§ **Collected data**

"""

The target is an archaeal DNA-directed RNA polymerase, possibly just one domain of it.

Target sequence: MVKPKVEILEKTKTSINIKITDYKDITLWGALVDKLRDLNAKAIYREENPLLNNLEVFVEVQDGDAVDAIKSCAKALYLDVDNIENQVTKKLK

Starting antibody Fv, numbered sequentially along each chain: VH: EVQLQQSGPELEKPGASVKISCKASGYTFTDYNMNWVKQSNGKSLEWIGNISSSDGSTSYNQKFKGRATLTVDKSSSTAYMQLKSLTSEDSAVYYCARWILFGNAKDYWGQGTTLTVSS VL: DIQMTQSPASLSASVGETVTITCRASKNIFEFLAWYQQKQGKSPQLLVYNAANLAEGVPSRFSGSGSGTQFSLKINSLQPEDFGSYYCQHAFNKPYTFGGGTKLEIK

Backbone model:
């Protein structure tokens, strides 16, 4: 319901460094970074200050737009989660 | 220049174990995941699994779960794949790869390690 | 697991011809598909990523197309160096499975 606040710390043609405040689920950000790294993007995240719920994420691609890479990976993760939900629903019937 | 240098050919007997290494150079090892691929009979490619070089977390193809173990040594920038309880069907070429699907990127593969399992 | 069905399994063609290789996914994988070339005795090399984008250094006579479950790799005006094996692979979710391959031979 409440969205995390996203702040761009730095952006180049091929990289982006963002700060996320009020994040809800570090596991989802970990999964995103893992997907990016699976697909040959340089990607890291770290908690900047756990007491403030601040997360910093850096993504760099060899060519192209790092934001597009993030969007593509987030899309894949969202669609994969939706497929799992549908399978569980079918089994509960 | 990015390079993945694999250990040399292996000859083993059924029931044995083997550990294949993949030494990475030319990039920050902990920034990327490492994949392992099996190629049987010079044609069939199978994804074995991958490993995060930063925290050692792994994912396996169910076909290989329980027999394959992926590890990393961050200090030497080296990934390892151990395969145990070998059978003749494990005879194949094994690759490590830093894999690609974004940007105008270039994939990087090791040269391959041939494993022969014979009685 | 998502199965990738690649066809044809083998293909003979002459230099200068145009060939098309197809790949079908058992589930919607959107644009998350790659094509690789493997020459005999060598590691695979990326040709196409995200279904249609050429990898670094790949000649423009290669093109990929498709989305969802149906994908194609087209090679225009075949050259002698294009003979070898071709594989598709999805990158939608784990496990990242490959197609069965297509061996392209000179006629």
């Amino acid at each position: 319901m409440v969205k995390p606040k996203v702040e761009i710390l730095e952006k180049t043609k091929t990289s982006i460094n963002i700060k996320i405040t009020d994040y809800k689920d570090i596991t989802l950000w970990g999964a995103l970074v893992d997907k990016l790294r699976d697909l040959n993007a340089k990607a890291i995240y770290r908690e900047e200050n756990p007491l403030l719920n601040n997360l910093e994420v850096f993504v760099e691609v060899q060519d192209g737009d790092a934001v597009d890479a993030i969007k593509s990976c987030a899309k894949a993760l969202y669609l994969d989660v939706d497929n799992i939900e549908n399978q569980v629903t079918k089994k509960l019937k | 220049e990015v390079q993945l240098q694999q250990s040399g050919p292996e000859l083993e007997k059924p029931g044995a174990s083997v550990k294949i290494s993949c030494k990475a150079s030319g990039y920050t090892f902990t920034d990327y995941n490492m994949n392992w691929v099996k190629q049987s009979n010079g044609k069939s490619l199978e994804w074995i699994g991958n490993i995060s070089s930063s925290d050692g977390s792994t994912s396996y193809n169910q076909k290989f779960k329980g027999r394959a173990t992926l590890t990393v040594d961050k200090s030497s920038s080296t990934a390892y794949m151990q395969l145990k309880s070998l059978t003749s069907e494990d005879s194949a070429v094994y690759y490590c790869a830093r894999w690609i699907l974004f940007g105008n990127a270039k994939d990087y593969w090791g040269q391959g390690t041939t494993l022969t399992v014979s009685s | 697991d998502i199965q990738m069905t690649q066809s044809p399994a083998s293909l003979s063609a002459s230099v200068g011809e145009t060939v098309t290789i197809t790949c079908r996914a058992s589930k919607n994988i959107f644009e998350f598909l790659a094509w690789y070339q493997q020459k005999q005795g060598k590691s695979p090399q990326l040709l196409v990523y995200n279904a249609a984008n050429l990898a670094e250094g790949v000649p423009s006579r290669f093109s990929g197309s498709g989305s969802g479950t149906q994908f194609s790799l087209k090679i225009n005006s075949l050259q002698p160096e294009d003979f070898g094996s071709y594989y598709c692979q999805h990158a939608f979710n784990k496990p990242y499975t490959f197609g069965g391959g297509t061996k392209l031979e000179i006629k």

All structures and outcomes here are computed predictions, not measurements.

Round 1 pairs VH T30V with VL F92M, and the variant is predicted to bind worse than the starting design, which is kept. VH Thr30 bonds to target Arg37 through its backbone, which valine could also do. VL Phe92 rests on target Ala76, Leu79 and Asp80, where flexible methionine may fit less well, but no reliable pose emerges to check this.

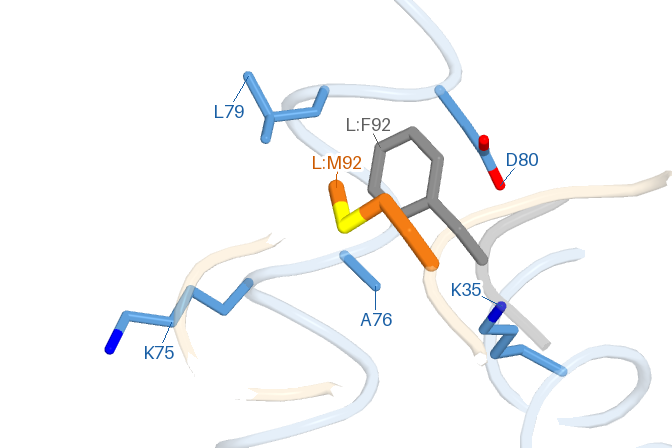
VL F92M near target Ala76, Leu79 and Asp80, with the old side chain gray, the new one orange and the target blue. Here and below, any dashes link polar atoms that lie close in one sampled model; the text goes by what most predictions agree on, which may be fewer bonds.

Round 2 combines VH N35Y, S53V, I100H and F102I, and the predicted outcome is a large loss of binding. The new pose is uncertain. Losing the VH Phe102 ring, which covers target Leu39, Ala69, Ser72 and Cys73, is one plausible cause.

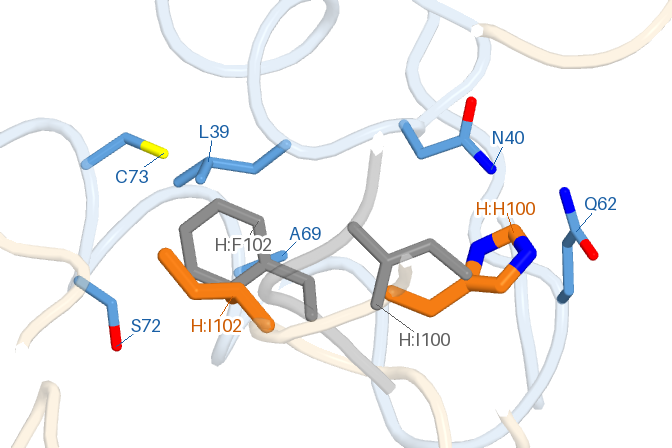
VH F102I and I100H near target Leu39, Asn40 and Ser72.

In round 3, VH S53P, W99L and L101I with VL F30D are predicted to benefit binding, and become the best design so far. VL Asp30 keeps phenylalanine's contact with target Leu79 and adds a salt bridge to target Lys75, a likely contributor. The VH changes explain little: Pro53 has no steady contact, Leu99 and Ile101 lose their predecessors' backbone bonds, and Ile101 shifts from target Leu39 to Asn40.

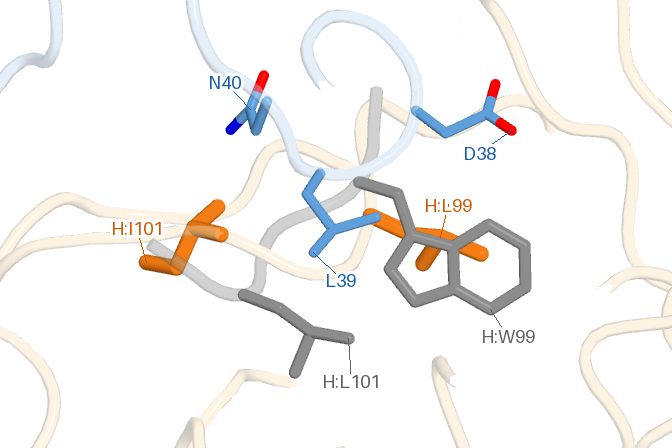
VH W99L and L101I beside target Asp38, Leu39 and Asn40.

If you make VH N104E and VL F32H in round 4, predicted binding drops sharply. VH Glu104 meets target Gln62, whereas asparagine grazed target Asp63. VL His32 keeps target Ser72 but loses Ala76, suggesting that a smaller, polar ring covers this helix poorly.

"""
"""

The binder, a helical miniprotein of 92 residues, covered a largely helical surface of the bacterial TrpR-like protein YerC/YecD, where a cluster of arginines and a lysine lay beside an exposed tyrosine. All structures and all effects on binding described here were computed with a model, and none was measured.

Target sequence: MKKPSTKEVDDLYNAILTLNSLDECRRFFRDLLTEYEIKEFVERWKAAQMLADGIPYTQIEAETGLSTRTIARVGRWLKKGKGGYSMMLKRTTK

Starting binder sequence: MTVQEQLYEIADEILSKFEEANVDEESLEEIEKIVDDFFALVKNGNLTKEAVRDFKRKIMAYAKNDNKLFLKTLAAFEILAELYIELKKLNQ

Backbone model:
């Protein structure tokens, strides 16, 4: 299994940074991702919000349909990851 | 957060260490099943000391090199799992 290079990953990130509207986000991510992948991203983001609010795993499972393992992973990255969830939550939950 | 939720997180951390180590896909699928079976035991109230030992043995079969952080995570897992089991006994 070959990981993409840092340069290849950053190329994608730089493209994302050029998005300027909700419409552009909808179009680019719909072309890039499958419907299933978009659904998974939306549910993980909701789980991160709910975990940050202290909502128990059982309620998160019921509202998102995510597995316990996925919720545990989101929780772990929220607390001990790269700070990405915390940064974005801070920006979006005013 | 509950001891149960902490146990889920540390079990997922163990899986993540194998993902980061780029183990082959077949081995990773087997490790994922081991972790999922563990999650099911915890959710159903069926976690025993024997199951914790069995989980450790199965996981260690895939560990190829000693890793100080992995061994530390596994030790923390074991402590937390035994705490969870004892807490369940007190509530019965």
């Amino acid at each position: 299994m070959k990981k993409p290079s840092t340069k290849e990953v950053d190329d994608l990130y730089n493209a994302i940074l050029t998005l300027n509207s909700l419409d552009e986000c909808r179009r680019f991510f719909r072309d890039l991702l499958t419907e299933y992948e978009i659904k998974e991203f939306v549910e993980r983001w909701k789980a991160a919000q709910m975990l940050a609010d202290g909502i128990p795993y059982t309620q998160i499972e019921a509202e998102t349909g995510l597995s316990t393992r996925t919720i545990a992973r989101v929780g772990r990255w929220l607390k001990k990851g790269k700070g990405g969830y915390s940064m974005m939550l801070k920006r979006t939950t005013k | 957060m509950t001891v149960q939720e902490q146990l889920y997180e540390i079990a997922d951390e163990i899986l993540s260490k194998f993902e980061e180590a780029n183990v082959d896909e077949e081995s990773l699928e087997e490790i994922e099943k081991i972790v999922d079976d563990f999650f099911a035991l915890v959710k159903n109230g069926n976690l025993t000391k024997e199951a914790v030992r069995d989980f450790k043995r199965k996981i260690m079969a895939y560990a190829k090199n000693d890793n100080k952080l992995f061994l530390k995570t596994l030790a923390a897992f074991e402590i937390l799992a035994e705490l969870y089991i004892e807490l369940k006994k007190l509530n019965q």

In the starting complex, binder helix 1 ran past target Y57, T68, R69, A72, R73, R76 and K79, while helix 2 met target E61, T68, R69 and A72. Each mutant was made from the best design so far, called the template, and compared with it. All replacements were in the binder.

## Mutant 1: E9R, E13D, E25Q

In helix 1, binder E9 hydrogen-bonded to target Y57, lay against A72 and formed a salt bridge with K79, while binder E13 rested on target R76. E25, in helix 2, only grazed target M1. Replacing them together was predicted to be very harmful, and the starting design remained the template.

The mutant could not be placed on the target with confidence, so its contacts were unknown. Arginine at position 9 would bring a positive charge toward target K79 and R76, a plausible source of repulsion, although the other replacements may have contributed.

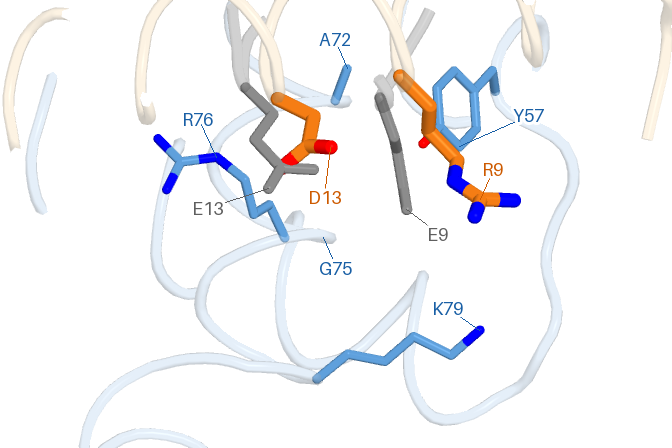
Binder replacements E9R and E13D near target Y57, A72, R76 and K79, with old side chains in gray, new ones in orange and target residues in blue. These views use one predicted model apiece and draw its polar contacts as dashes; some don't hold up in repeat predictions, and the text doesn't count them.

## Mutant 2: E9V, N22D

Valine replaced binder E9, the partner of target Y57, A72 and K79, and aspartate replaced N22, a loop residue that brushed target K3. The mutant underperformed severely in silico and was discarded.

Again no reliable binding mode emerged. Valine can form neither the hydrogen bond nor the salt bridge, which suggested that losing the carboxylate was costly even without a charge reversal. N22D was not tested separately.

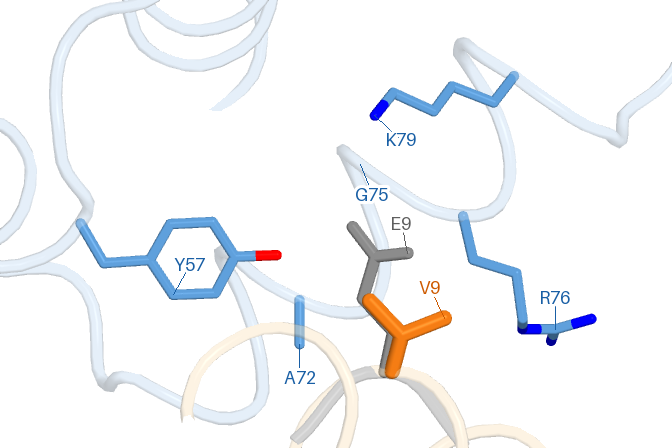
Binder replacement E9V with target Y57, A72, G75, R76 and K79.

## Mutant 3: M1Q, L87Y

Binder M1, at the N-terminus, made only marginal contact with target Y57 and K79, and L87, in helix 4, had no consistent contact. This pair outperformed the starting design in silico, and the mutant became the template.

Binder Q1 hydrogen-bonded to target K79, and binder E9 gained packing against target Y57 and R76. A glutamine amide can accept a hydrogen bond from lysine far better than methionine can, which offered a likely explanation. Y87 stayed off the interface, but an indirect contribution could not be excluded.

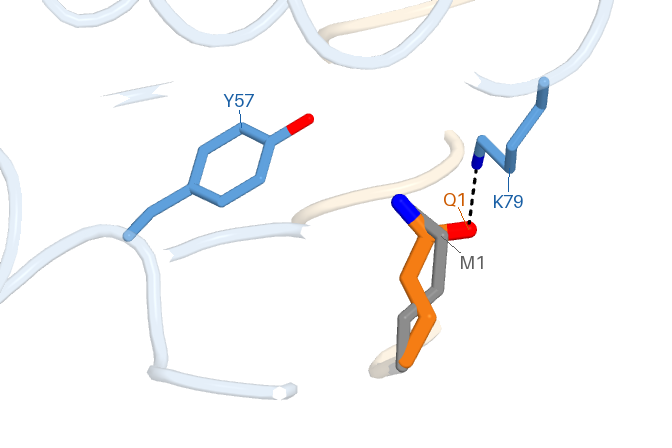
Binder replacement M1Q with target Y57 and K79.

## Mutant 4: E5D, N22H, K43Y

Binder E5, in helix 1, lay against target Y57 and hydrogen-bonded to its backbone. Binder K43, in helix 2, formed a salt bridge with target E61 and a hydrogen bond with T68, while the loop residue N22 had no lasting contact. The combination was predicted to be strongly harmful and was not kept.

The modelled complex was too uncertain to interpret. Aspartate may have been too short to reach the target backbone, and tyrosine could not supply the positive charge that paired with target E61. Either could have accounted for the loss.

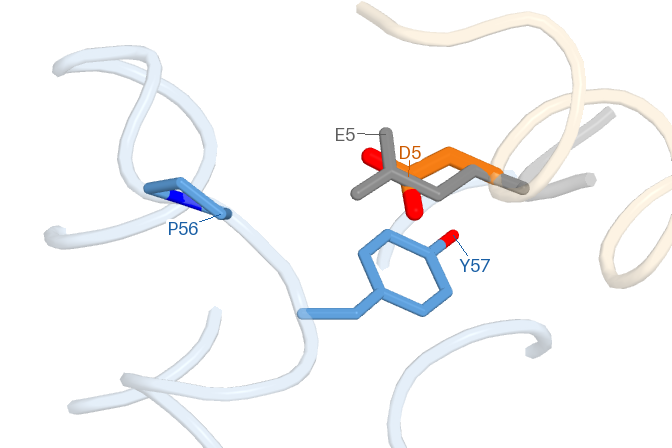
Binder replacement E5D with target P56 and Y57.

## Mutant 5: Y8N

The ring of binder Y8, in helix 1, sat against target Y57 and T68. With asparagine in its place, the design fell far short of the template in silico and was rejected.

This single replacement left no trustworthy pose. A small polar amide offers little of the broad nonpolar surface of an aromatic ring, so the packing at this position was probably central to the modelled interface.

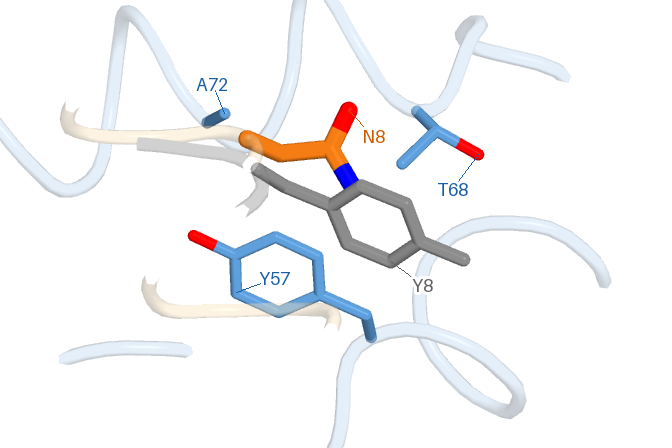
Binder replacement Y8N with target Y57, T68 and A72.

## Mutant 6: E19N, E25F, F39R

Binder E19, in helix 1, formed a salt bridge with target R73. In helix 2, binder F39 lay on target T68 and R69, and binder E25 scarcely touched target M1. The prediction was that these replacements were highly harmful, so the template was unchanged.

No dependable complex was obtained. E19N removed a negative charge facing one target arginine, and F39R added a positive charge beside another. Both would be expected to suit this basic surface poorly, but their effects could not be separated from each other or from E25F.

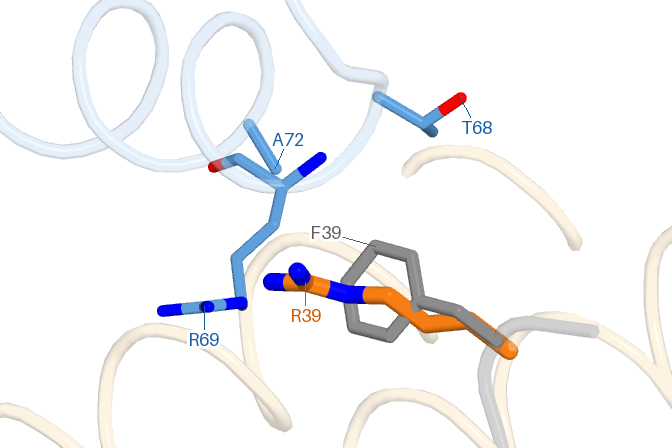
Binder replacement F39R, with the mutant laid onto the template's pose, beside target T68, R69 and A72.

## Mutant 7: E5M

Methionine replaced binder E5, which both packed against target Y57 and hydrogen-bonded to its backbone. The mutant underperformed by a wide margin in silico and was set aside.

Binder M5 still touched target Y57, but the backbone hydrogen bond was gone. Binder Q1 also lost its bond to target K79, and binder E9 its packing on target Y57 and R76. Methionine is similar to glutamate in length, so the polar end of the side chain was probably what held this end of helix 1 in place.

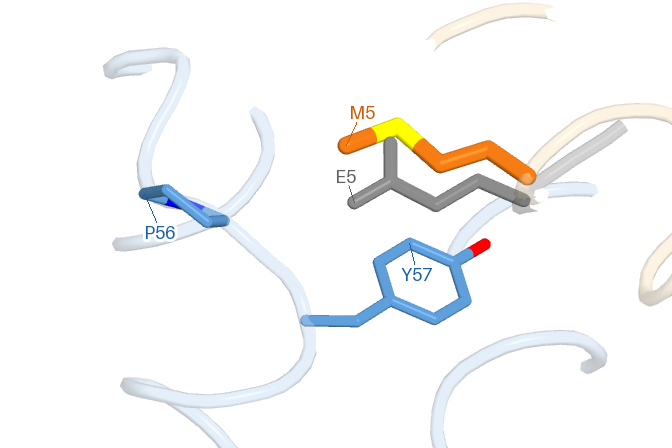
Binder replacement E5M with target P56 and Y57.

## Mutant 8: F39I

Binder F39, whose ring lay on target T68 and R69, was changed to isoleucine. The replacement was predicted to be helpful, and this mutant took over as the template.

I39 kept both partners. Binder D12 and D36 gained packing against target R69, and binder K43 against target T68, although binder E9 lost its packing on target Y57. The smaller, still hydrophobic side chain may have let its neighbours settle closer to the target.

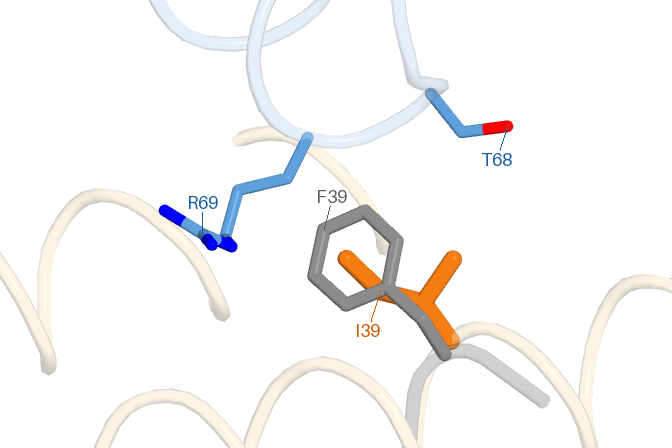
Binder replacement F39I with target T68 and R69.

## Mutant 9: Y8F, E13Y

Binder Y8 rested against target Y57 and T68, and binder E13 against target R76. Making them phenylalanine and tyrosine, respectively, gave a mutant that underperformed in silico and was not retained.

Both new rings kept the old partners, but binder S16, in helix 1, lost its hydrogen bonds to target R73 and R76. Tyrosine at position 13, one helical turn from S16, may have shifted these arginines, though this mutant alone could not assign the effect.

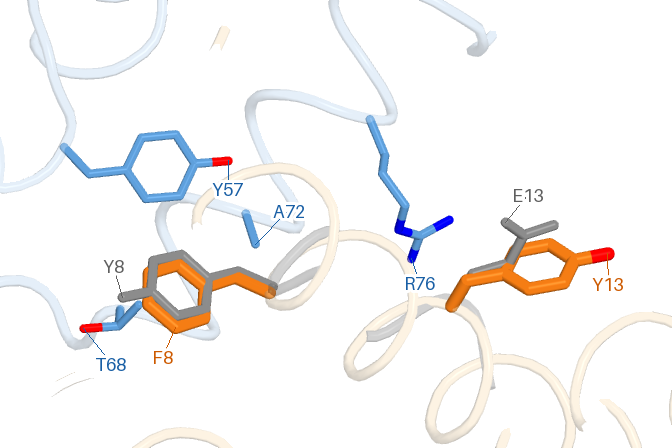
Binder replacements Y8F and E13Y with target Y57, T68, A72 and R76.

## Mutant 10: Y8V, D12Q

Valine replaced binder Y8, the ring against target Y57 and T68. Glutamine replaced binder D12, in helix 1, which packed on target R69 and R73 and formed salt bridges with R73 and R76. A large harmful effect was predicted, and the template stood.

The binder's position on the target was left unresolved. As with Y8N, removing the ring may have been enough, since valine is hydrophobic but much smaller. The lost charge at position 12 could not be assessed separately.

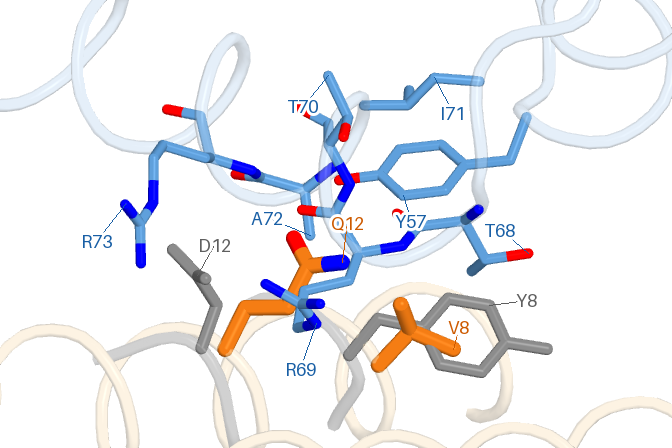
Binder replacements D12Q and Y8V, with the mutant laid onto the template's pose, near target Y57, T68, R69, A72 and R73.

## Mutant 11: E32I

"""

§ **YOUR GOAL**
Find the word "onto" in the entries above and gather every line that holds it.

§ **ANSWER**
Binder replacement F39R, with the mutant laid onto the template's pose, beside target T68, R69 and A72.
Binder replacements D12Q and Y8V, with the mutant laid onto the template's pose, near target Y57, T68, R69, A72 and R73.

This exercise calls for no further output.